The irony is that days before we began, the Women’s Equality Party was found to have been involved in the non-consensual filming and sharing of naked strippers’ bodies at a club in Manchester. Object, the group who reported us, have said nothing about the WEP’s actual support of what amounts to revenge porn. The fact that the women involved are sex workers cancels out their ‘concern for women’.
“The protest this weekend was a tedious throwback to the 1980s sex wars, and it is a shame that this is what passes for feminism in 2019”
This puritanical thinking manifests itself in their definition of porn as ‘the filmed rape and degradation of women’. It is hard to overstate how low this kind of thinking is, for its main objective is not liberation, care or support, but vicarious pleasure. They share and spread examples of horrendous violence in order to self-appoint as saviours. We were not the ones sharing horrific stories about necrophilia taking place in an old people’s home – they were. We screened a tongue-in-cheek, fictional comedy about the relationship between sex workers and their clients with the hashtags #necrophilia, #darkcomedy, #satire. Object conveniently managed to ignore the last two.
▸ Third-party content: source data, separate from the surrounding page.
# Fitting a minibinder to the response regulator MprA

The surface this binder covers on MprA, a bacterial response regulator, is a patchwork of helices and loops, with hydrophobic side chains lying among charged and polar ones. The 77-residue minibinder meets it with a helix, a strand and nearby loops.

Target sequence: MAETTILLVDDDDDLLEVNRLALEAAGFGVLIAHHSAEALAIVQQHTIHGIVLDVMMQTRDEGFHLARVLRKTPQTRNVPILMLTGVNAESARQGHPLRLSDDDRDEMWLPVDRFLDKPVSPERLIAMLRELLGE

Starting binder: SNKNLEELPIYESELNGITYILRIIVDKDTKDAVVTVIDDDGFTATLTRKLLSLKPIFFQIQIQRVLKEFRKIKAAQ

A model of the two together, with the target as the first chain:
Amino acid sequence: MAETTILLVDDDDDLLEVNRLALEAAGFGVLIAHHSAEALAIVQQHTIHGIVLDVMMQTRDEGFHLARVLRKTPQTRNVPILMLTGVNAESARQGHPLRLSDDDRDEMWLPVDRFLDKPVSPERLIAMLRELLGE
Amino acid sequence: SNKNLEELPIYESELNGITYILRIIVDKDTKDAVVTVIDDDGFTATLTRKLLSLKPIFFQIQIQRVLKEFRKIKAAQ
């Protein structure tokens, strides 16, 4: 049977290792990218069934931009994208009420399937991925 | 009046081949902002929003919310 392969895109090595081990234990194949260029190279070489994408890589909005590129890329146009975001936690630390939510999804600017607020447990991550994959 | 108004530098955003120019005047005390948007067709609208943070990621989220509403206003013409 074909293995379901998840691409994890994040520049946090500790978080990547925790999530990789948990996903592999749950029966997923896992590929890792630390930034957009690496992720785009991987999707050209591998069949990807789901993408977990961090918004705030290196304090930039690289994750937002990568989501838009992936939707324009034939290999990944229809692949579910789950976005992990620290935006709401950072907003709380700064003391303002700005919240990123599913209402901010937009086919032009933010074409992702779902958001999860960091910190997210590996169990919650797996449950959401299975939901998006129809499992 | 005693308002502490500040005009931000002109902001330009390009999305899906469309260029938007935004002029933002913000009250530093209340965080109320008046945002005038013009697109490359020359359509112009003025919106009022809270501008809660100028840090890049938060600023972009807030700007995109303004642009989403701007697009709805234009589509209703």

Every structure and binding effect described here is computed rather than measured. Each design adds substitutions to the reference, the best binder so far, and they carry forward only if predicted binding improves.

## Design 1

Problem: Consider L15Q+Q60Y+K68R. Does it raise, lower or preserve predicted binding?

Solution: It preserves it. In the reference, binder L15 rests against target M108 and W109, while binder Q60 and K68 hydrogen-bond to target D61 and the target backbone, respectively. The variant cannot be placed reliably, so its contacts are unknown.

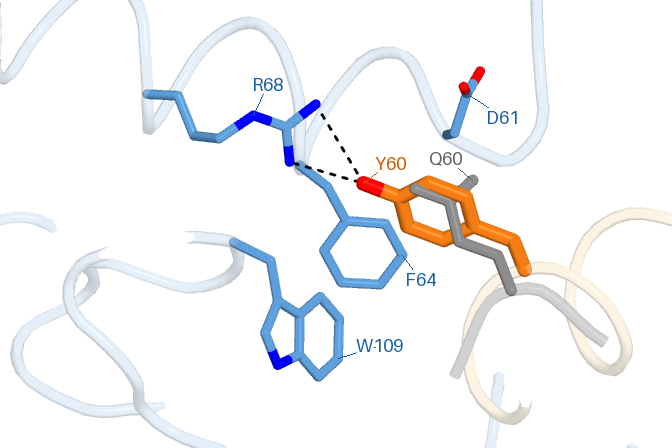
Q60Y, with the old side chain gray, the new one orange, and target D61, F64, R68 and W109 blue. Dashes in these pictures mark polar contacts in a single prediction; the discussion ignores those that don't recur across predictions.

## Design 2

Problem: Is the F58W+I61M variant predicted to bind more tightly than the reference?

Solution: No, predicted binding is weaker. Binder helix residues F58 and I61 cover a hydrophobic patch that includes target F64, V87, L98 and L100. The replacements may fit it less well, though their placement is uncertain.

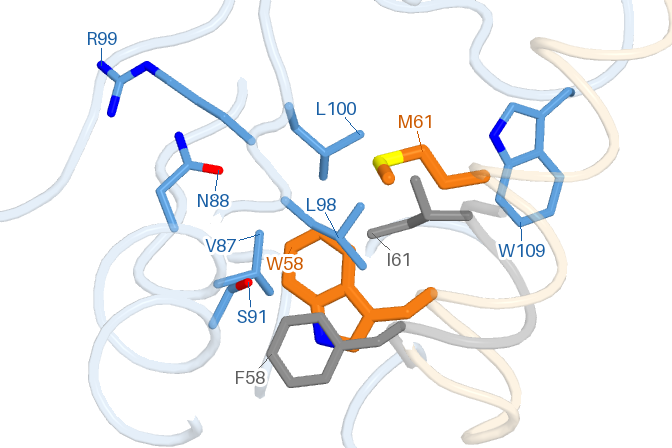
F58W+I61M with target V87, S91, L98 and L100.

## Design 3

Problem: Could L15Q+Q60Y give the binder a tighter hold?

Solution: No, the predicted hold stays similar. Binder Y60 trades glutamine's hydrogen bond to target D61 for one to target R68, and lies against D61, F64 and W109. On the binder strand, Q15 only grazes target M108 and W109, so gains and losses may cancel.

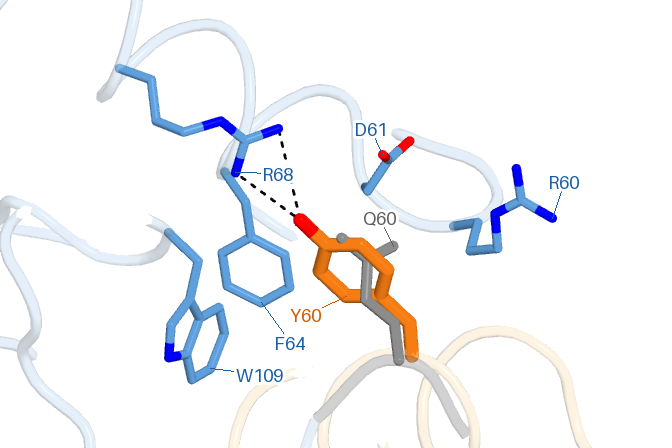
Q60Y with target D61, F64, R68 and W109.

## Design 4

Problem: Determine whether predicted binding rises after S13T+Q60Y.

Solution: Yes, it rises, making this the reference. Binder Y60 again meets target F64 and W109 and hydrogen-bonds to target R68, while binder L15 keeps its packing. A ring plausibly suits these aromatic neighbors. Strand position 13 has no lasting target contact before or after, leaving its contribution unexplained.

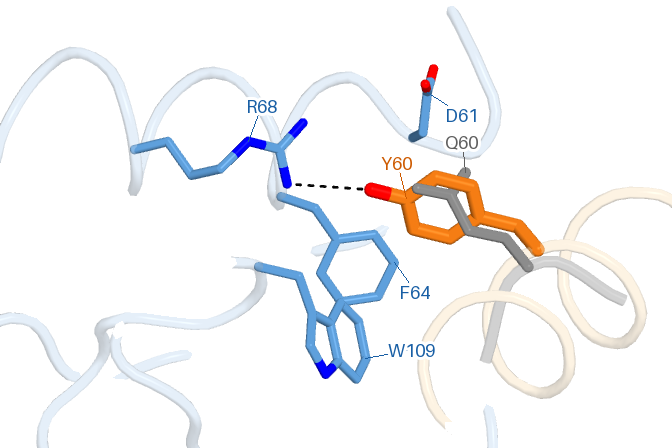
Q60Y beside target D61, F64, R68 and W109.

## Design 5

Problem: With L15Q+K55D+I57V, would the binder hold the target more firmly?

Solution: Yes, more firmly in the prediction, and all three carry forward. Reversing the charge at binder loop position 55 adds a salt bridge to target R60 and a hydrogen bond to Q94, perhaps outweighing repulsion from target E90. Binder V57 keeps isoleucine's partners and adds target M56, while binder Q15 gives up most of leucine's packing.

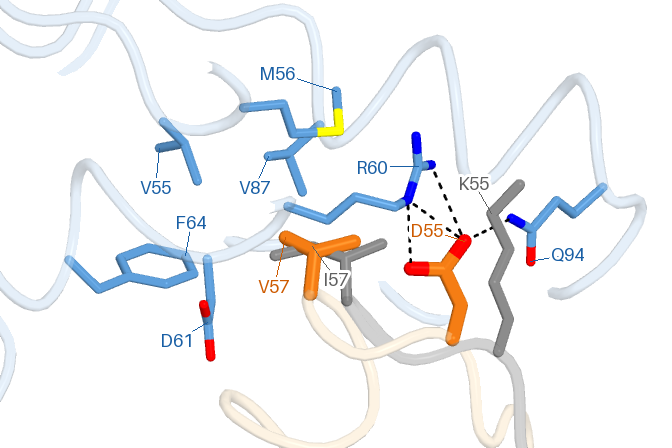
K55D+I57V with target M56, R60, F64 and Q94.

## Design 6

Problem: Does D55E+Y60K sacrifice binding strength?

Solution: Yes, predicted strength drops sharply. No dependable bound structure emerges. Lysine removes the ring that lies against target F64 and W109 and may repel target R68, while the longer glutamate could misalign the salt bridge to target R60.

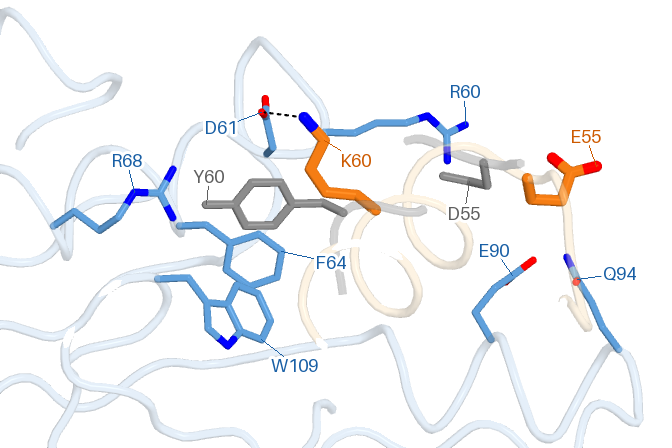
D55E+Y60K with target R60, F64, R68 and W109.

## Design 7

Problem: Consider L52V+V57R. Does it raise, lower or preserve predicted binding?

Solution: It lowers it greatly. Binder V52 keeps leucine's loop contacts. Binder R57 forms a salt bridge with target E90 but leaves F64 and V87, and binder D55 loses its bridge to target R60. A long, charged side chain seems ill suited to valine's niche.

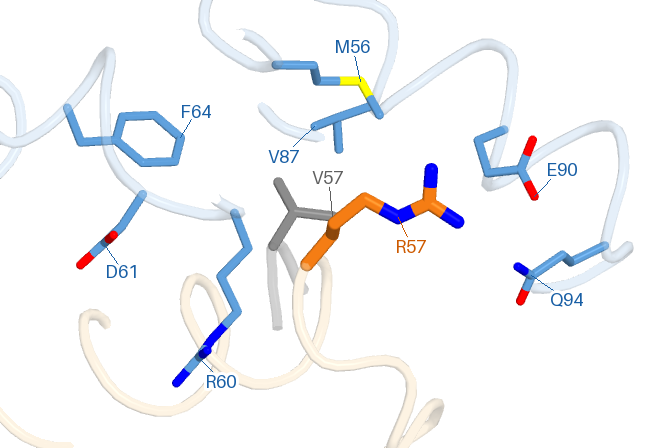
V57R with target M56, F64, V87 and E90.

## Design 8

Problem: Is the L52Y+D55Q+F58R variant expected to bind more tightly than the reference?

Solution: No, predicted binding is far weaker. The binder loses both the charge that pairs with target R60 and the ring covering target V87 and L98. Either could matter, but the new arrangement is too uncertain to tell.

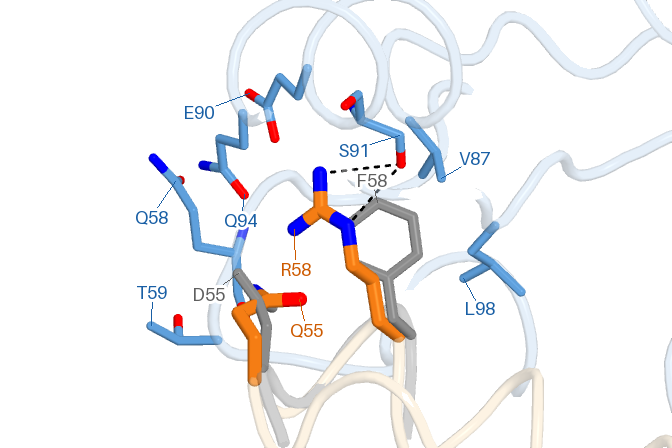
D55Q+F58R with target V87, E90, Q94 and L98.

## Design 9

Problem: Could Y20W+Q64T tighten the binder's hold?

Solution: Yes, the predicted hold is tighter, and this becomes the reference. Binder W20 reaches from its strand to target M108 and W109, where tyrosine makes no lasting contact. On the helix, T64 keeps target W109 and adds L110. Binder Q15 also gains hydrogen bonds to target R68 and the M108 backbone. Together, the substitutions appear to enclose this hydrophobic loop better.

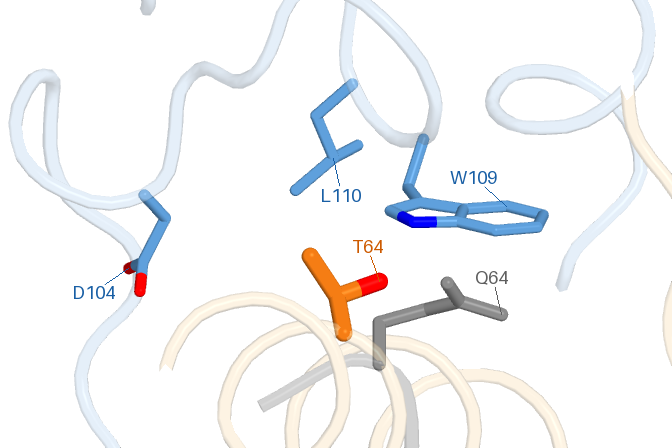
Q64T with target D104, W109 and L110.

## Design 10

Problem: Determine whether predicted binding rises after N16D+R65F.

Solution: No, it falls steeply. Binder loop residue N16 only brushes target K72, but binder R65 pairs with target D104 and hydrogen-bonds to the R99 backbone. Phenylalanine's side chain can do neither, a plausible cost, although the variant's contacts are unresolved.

But of course moral panics often begin in the puritanical imagination – Charlie Lyne’s recent film Lasting Marks revisits Operation Spanner, a 1980s obscenity trial during which sixteen men were prosecuted for sadomasochism. A penis was supposedly nailed to a board. It wasn’t, and anyway – the issue was not the nailing, but the kinky homosexuals involved. The film Rebel Dykes chronicles the feminist group Women Against Violence Against Women (WAVAW) attacking the dyke SM night Chain Reaction with crowbars; they were unable to see the irony of assaulting a group of women in the name of stopping violence against women.
The protest this weekend was a tedious throwback to the 1980s sex wars, and it is a shame that this is what passes for feminism in 2019. Feminism that does not support trans and sex worker rights, that is indistinguishable from religious and conservative groups, and has no analysis of the state it gleefully weaponises, is bullshit. It is also a distraction from the larger issue. The UK’s slide into authoritarianism is well underway, and it is crucial that queer people – and all minorities – recognise how surveillance laws, mass data collection, and privacy infringement are combining with pre-existing social prejudice to create an increasingly worrying threat.